Work required:
Scan the data below for the string "along". Show every line where it turns up.
** Provided entries follows **
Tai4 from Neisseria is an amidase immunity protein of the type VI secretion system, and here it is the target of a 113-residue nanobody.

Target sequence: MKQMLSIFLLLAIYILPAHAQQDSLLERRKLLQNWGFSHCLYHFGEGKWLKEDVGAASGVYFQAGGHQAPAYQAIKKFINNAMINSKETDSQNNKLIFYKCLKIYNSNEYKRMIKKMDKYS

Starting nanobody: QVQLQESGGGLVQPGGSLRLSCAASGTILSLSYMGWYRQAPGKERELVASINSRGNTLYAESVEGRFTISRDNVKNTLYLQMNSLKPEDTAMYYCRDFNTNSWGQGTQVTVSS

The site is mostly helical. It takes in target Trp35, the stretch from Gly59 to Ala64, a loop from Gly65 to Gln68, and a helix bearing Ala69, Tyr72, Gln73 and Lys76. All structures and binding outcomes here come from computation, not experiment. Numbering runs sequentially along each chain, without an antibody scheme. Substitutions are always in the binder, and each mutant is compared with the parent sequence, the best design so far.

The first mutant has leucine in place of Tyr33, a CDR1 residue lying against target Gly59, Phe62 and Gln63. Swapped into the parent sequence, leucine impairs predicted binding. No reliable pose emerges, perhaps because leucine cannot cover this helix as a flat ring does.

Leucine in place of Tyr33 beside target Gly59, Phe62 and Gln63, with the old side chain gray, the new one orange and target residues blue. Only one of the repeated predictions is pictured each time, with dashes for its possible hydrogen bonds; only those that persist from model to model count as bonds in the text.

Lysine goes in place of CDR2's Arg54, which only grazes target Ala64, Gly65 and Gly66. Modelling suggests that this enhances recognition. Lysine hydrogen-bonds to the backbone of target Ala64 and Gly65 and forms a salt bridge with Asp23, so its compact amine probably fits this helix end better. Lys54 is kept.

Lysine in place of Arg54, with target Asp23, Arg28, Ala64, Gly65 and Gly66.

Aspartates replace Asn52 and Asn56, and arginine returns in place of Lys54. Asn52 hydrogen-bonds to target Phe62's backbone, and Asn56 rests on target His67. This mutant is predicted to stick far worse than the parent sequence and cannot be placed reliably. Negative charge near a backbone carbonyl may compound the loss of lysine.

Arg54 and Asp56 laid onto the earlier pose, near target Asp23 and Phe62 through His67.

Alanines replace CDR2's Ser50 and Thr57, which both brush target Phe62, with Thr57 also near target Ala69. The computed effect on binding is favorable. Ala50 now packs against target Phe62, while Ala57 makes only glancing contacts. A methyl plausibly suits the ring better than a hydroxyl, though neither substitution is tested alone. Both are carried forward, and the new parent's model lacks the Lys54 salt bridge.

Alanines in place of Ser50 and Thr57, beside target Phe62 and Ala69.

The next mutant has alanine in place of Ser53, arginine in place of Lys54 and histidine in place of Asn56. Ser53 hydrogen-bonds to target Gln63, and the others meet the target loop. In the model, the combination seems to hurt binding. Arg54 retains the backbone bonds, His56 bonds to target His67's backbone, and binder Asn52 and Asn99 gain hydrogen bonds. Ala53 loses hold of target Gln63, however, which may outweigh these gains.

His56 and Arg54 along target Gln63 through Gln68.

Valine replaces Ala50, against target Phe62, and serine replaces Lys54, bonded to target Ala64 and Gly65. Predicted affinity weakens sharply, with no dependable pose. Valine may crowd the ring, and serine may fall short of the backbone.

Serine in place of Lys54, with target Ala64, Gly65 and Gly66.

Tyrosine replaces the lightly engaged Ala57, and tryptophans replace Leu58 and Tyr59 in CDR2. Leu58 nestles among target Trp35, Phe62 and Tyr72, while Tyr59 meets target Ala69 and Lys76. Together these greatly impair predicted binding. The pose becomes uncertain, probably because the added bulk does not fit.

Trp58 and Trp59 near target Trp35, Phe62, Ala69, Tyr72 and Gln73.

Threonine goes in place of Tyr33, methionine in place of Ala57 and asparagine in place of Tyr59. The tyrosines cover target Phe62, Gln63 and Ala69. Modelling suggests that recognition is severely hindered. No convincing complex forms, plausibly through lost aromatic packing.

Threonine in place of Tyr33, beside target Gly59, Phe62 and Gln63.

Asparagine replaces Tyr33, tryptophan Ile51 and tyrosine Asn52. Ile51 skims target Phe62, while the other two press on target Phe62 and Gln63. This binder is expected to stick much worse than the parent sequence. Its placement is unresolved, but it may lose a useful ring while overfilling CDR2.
** End of Provided entries **
Response box:
The site is mostly helical. It takes in target Trp35, the stretch from Gly59 to Ala64, a loop from Gly65 to Gln68, and a helix bearing Ala69, Tyr72, Gln73 and Lys76. All structures and binding outcomes here come from computation, not experiment. Numbering runs sequentially along each chain, without an antibody scheme. Substitutions are always in the binder, and each mutant is compared with the parent sequence, the best design so far.
His56 and Arg54 along target Gln63 through Gln68.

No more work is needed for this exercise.